Wie in diesem diskontinuierlichen Saccharosegradienten nachgewiesen, wandern die gereinigten Mitochondrien in das braune Unterband an der 32-60%-Schnittstelle. Nach der Trennung von Mitoribosomen von löslichen mitochondrialen Komplexen auf einem Saccharosegradienten werden zwei große mitoribosomale Populationen identifiziert, die monosome 55S und die große Untereinheit 39S. Das Vorhandensein der großen Untereinheitsfraktion deutet darauf hin, dass Zellen in einem aktiv teilenden Zustand geerntet werden.
Dieses Panel zeigt einen Mikrographen mit der Probe aus monosome Peak Two bei einer kalibrierten Vergrößerung von 1,23 Angstroms pro Pixel. Hier sind Daten nach der Erstverarbeitung zu sehen, die intakte Monosomen offenbaren. Schließlich wird in diesem Panel eine monosome 3D-Rekonstruktion veranschaulicht.

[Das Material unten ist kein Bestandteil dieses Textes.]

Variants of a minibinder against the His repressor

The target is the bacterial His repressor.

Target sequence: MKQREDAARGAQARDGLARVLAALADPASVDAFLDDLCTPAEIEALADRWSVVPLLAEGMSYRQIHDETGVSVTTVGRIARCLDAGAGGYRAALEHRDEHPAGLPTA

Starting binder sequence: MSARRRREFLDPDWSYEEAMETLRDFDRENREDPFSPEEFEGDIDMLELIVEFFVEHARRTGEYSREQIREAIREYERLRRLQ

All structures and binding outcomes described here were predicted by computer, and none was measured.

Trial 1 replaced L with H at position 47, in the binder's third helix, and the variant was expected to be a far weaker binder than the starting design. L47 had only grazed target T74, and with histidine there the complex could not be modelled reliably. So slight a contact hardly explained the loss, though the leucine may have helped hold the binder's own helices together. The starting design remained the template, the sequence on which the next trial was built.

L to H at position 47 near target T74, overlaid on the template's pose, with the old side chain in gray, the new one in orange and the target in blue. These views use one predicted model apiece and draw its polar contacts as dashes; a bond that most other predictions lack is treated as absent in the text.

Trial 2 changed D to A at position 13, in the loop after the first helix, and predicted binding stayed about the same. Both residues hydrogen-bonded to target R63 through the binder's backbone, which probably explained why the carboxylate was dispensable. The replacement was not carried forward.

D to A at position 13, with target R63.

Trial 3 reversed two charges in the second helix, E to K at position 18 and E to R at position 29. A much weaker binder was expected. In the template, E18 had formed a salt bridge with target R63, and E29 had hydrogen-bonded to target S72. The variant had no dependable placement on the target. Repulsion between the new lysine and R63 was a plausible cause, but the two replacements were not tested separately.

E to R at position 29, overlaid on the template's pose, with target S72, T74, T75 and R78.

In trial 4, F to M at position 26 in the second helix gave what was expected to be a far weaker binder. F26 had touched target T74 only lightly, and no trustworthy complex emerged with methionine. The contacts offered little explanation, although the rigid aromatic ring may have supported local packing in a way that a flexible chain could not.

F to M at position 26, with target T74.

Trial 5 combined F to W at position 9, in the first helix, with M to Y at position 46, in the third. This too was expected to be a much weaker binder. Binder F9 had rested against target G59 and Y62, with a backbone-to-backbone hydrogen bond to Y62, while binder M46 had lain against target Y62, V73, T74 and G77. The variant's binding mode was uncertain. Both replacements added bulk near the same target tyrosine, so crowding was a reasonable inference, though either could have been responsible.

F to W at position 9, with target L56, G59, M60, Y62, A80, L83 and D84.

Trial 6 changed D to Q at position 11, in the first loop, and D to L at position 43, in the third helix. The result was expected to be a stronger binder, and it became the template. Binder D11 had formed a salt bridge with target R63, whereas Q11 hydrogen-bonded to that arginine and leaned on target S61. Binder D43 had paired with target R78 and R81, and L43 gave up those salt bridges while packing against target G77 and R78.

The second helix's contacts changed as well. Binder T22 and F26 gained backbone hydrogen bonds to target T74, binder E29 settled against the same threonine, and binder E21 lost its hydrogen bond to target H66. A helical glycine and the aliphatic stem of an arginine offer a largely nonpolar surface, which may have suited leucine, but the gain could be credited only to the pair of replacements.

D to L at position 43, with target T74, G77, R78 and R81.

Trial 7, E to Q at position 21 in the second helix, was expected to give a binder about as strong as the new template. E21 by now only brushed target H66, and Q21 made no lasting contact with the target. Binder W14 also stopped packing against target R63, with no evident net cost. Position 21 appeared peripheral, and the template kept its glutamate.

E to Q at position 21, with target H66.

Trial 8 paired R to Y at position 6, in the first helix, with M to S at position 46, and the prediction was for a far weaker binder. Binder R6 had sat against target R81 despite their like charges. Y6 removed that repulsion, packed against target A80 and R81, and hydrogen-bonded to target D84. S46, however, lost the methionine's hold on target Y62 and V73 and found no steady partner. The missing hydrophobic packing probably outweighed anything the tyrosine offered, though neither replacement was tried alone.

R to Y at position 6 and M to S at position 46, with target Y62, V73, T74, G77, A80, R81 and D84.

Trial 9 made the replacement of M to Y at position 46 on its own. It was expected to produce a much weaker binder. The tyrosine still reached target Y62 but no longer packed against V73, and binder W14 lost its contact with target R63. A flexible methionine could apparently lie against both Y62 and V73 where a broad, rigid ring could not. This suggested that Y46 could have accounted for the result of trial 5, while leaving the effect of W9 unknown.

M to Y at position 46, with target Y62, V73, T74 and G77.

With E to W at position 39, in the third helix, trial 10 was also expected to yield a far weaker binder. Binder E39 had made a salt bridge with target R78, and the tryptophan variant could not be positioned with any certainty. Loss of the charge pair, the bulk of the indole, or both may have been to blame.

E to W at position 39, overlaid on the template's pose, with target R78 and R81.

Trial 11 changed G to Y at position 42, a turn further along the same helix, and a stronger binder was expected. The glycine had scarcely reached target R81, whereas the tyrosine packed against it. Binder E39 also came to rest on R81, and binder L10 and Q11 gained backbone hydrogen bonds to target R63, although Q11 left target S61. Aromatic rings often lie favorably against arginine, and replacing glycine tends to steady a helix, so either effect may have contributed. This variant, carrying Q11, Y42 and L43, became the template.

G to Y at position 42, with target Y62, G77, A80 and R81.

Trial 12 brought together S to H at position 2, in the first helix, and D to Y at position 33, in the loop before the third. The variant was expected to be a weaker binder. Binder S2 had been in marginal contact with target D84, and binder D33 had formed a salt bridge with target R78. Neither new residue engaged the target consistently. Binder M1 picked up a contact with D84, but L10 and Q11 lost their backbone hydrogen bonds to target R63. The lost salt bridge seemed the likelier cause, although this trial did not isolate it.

Nachdem Sie sich dieses Video angeschaut haben, sollten Sie ein gutes Verständnis dafür haben, wie Sie intakte menschliche Mitoribosomen für strukturelle und biochemische Studien vorbereiten können. Unser Protokoll bietet qualitativ hochwertige Endpräparate, die auf andere mitochondriale Makromoleküle extrapoliert werden können.